Since the CIO was founded, leaders have held a number of health-related events, both independently and in partnerships with other organization Grounds. The recent Global Health Opportunities Fair, an event co-hosted by PIH, CGHE and the University chapter of Doctors Without Borders, helped connect students to research opportunities through faculty and outside organizations.
“We had three different organizations getting together sharing ideas, sharing student leadership,” Selden said. “Really, the mission of that endeavor is to show exactly what is important in global health — partnership.”
PIH also partnered with the CGHE and other groups to screen the documentary Bending the Arc — a film detailing a group of health advocates and the founders of PIH as they try to improve health equity in developing nations.
Looking forward, Selden and Smith said PIH leaders look to grow a larger group of students to advance the mission of their organization. Currently the organization has close to 30 members, including nine executive members.
Selden said he hopes to add positions for members to take on in order to strengthen the CIO’s presence on Grounds, especially in the years after founding members graduate. Selden also aims to introduce more fundraising events through collaborations with even more groups and future speakers series featuring a wide variety of global health contributors.
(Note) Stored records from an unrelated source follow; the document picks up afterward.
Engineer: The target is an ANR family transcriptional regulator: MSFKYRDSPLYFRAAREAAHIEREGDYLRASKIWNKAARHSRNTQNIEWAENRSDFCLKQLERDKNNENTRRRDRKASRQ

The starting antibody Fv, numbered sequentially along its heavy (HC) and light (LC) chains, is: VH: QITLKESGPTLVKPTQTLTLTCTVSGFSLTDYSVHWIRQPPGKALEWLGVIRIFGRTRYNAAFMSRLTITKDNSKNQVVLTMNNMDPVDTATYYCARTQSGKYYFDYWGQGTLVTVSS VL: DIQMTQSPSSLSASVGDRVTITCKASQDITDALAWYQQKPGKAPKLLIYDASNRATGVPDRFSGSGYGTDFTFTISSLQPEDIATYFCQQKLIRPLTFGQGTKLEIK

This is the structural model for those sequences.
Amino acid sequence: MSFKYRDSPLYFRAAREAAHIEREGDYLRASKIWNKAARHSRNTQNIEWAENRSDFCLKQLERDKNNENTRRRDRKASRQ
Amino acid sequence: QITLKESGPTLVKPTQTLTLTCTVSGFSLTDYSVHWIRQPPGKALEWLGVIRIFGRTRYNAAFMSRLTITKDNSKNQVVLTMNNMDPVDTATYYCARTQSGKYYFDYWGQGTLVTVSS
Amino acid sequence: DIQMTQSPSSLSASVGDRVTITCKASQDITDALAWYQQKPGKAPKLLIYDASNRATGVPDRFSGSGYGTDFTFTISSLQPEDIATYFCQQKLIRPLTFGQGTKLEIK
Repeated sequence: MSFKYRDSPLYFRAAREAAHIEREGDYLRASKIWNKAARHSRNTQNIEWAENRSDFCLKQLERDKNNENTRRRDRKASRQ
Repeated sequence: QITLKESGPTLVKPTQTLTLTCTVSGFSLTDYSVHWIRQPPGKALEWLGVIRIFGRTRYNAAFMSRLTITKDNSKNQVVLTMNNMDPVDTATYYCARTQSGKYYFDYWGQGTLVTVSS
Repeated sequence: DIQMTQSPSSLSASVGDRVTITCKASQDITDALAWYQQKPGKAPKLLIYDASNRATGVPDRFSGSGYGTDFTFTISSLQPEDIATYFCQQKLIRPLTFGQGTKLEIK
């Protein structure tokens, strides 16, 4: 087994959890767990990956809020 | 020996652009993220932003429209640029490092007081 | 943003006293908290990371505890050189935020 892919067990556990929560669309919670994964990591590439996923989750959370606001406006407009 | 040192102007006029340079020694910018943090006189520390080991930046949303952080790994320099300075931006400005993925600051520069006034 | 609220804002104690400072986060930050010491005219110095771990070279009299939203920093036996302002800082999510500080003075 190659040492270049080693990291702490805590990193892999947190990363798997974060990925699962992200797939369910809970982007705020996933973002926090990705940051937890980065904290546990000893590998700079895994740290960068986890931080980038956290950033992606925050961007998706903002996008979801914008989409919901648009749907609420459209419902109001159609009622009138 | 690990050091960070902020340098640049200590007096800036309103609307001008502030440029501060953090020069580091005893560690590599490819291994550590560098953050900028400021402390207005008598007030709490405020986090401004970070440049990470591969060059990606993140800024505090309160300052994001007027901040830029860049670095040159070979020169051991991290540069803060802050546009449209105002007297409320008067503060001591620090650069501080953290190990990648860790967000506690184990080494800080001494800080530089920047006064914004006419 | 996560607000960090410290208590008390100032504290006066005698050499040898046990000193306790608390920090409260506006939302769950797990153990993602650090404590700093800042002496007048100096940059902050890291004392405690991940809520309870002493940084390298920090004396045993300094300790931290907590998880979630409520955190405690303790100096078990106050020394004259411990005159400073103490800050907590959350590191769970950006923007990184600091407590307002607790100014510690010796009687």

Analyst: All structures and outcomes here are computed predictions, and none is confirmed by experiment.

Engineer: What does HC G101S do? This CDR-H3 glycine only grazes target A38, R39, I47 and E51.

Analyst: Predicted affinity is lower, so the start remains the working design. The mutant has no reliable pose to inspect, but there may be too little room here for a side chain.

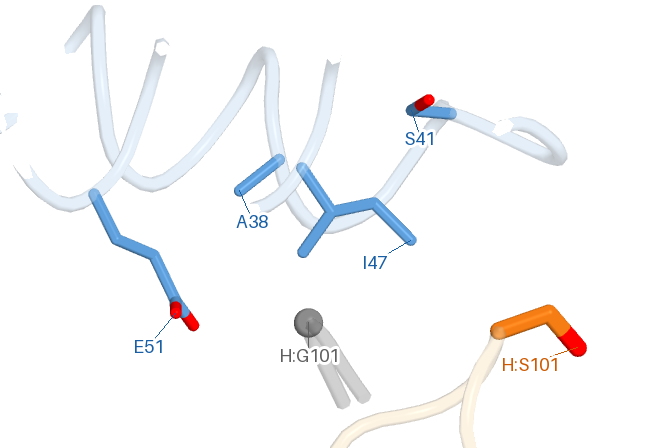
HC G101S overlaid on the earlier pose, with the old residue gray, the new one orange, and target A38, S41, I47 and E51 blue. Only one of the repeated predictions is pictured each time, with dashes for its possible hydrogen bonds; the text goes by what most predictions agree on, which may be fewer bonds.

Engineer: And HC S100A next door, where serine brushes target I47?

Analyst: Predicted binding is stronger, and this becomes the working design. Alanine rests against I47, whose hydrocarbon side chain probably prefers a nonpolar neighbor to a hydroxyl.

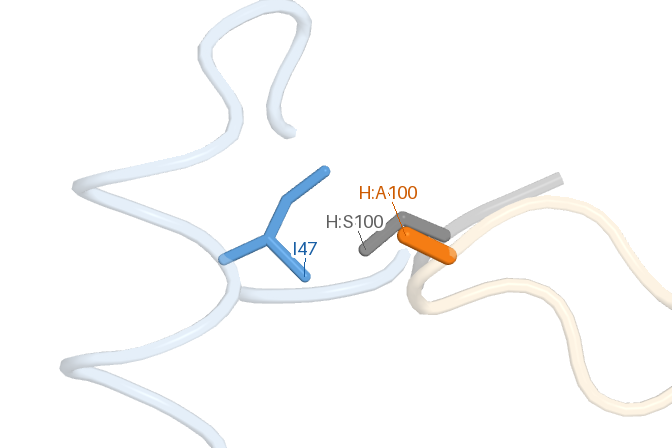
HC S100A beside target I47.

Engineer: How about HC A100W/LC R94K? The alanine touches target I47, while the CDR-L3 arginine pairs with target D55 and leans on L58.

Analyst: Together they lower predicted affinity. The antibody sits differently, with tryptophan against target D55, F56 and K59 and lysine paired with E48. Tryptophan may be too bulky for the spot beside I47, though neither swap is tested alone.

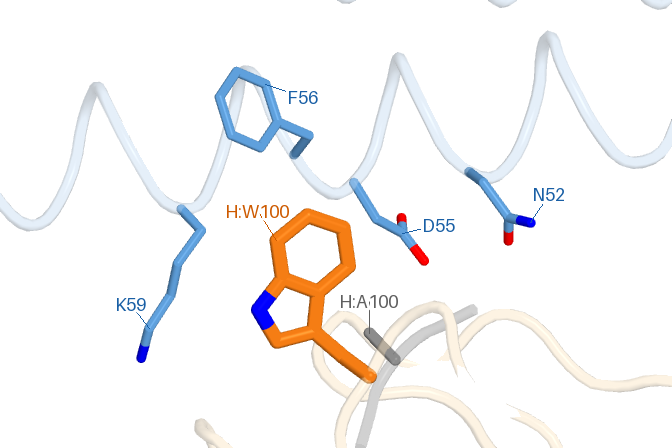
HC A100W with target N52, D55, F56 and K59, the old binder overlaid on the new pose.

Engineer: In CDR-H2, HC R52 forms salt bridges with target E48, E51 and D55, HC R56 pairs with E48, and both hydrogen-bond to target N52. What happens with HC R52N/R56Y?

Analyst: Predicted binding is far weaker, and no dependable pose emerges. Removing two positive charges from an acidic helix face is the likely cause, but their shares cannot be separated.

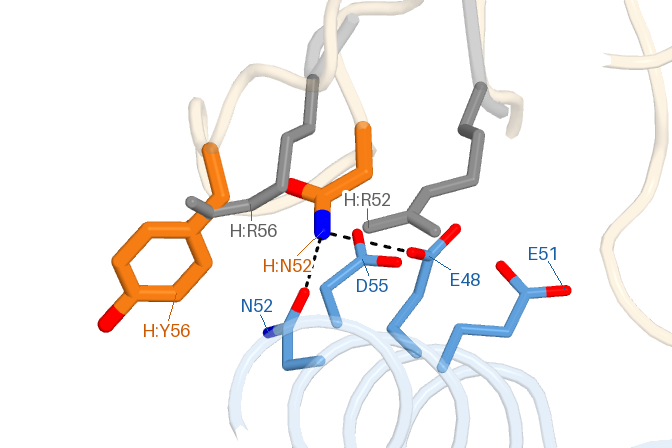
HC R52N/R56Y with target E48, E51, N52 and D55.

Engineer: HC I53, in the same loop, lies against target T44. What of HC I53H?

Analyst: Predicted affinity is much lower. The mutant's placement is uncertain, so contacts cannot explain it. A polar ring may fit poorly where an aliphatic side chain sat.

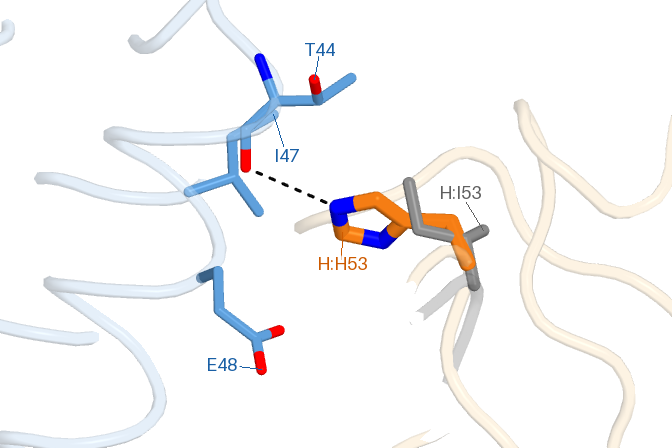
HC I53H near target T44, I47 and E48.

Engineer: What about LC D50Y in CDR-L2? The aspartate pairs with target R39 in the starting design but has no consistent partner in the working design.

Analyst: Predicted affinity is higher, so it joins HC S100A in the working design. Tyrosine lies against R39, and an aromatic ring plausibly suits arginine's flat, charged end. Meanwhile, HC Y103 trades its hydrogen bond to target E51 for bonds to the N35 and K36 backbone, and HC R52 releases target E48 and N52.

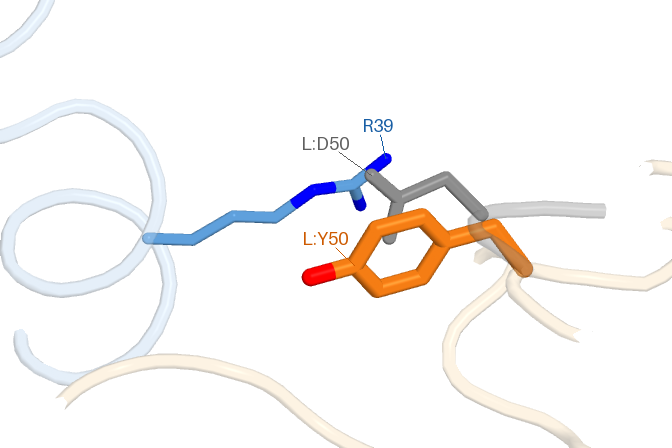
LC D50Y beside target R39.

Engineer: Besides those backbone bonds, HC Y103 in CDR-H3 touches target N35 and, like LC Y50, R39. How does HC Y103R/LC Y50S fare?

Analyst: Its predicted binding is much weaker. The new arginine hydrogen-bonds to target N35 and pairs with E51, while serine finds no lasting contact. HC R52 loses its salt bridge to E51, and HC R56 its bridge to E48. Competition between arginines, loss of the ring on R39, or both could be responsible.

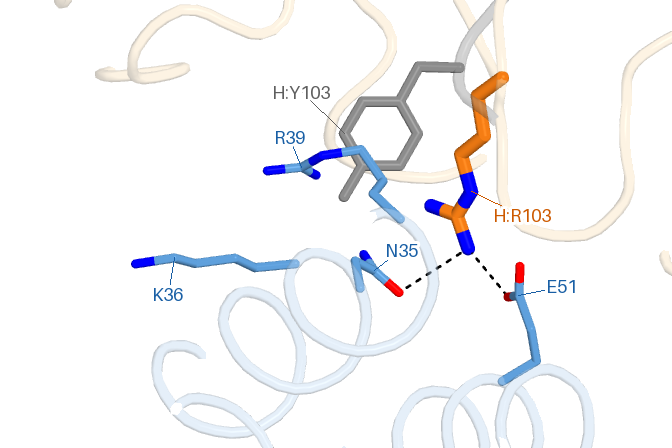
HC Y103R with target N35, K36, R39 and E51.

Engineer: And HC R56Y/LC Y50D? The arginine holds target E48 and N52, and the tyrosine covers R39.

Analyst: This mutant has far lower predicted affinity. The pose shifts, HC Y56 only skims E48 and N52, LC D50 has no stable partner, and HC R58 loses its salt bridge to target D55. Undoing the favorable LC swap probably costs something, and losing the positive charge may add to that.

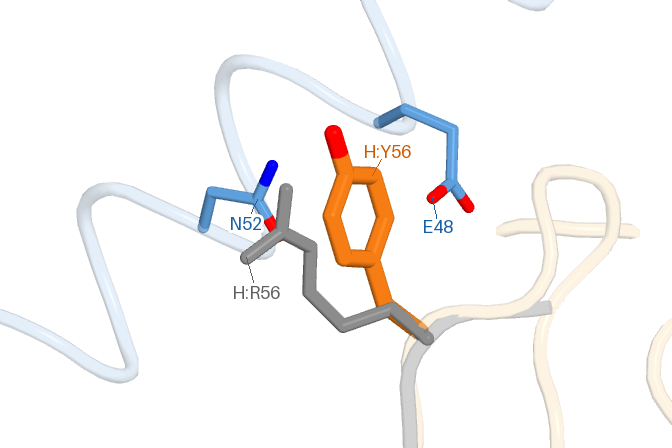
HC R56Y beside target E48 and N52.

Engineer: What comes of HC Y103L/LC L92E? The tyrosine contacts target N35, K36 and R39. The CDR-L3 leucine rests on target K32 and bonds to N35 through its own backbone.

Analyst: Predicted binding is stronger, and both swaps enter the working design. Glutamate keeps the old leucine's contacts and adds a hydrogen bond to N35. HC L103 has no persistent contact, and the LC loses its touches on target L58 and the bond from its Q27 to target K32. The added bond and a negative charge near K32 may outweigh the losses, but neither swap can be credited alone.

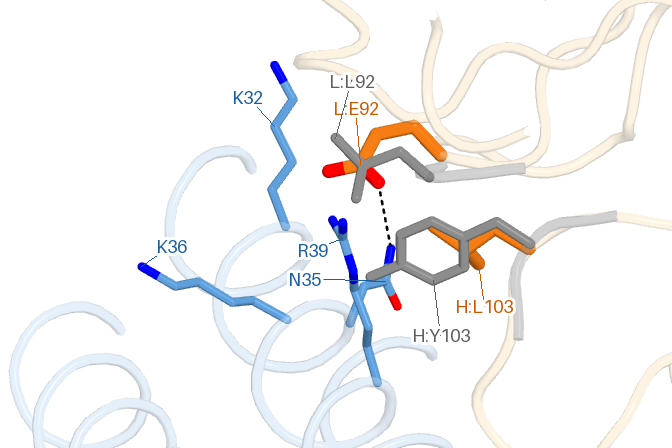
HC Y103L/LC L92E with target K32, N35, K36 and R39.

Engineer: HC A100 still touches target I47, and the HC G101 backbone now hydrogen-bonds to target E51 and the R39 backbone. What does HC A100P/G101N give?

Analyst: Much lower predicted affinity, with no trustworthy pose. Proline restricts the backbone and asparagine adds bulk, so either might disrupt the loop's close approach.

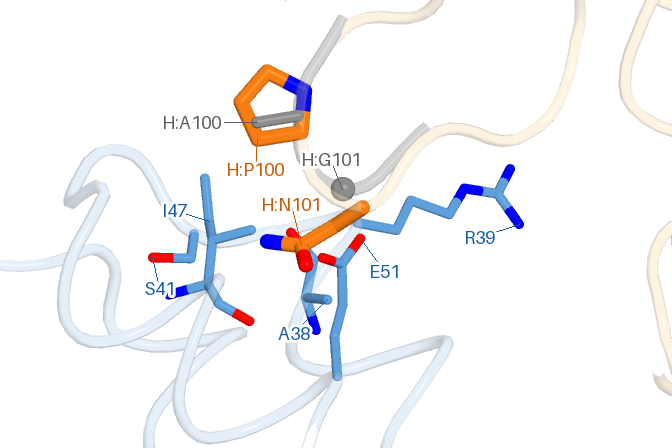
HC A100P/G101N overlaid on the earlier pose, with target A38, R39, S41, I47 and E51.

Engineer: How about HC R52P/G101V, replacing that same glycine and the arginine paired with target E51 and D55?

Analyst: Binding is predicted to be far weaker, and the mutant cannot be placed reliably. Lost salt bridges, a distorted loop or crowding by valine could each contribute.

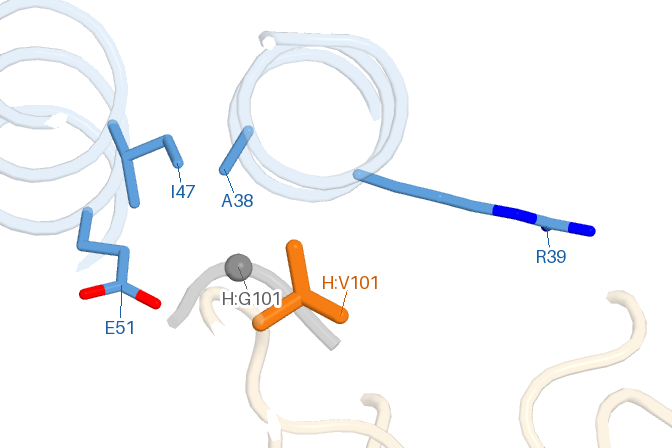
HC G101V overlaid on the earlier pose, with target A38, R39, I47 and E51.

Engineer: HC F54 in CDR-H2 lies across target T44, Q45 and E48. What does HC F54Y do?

“We're really focused on getting that started, with the idea of spreading PIH’s message that everyone has a role in global health, from engineers, to nurses, to physicians to community health workers,” Selden said. “Global health can be very broadly defined as far as who can make an impact.”
Smith said she similarly hopes to diversify the organization beyond the primarily health-focused context that attracts premed students.
“The goal is to make a lot of people aware of the issues that we have around the world regarding health and access to health rights,” Smith said. “Social justice and health justice is a matter that everyone should be aware of and fighting for.”
PIH’s next event will be a Strides in Solidarity 5K Saturday with fundraising towards the Maternal Center for Excellence — a PIH sister organization providing advanced maternal and child health services in Sierra Leone.